A line that goes through the orthocenter and parallel to one side of the triangle

Given an acute $\Delta ABC$ $(AB<AC)$ with circumcenter $O$ and orthocenter $H$.

• Line $AO$ intersects $BC$ at $D$.

• Line segment $AC$ intersects the circumcircle of $\Delta ABD$ at point $E$.

• Line segment $AB$ intersects the circumcircle of $\Delta ACD$ at point $F$.

• Line segments $BE$ and $CF$ intersects at $K$.

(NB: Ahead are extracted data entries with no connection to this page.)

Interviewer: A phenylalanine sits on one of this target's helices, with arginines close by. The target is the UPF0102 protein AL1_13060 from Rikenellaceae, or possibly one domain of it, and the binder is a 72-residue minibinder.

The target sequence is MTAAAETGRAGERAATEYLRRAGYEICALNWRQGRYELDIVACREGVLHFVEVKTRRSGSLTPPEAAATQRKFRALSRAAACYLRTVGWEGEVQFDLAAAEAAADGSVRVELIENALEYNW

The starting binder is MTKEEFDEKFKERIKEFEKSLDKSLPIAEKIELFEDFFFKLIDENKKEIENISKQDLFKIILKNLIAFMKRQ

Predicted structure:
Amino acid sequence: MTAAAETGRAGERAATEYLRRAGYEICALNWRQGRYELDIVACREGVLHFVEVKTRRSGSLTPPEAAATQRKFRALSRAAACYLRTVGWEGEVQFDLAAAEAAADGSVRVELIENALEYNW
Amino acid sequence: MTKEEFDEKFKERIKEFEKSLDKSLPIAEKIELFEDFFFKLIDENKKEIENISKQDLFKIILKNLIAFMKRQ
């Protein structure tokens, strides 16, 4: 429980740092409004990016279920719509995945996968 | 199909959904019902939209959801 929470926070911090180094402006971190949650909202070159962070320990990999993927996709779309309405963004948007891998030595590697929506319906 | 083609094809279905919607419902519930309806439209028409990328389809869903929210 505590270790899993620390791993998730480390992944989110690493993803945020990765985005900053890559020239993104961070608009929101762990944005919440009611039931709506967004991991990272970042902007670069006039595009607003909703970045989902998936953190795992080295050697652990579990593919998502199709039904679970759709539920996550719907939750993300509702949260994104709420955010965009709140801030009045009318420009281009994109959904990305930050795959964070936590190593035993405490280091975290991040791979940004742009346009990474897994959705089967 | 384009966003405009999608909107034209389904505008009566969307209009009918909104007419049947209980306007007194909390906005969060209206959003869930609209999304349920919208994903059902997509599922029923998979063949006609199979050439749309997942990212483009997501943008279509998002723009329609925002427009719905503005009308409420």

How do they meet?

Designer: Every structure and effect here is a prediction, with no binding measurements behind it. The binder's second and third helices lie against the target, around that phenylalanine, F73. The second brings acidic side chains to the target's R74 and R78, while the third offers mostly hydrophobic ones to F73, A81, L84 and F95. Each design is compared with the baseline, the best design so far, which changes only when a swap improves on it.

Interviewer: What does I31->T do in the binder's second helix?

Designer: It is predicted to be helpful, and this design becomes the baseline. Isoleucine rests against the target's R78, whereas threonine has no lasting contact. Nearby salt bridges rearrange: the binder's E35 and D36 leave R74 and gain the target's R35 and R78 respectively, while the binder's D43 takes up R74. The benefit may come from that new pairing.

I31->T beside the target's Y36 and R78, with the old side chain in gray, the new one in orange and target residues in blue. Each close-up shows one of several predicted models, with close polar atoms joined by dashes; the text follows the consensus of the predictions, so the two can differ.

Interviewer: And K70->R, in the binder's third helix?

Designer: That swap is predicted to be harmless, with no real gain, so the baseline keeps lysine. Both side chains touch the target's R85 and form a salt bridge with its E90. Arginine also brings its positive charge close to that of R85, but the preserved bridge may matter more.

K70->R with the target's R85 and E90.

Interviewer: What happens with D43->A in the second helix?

Prove that $HK$ is parallel to $BC$.

I actually knew how to prove this and succesfully proved it, but I want to know if my proof is correct and if there is another better way, so I posted both the figure and my attempt as my own answer.

• Sorry I mistyped it, the suggested edit is correct. – user061703 Mar 14 '18 at 14:22

From the brown circle and then the blue circle, we have $\angle BHC = \angle BKC$ because they both are equal to $180^0 - \angle BAC$. This further means BHKC is cyclic.

Then, apply your finding (like HI = KI and BI = CI etc.) to get the required result.

• Let $AA'$ be the diameter of the circle $(O)$. Draw two altitudes of $\Delta ABC$, $BE'$ and $CF'$. $CK$ and $BH$ intersect at $L$; $CH$ and $BK$ intersect at $I$.

• $ABDE,AFDC,ABA'C$ are cyclic quadrilaterals, which implies $\widehat{EBC}=\widehat{A'AC}=\widehat{A'BC}$ and $\widehat{FCB}=\widehat{BAA'}=\widehat{BCA'}$ or $\widehat{KBC}=\widehat{A'BC}$ and $\widehat{KCB}=\widehat{A'CB}$.

• Apply the Thales's theorem, we will have $\widehat{ABA'}=\widehat{ACA'}=90^\circ$ for right triangles $\Delta ABA'$ and $\Delta ACA'$.

• We have drawn extra altitudes for the triangle, which implies that $CF'$ is parallel to $BA'$ and $BE'$ is parallel to $CA'$. Combined with the second step, we will have $\widehat{HCB}=\widehat{CBA'}=\widehat{KBC}$ and $\widehat{E'BC}=\widehat{BCA'}=\widehat{BCK}$.

• The step above implies $\Delta{IBC}$ isosceles at $I$ and $\Delta{LBC}$ isosceles at $L$, which implies $IB=IC$ and $\widehat{HBI}=\widehat{LBC}-\widehat{IBC}=\widehat{LCB}-\widehat{ICB}=\widehat{LCI}$.

• $\Delta{IHB}$ and $\Delta{IKC}$ are congruent (ASA: $IB=IC;\widehat{HBI}=\widehat{KCI};\widehat{HIB}=\widehat{KIC}$), so we have $IH=IK$ and $IB=IC$, implies $\frac{IH}{IC}=\frac{IK}{IB}$, but we also have $\widehat{HIK}=\widehat{BIC}$, so $\Delta{IHK}$ and $\Delta{ICB}$ are similar $\Rightarrow \widehat{IHK}=\widehat{ICB} \Rightarrow HK$ is parallel to $BC$.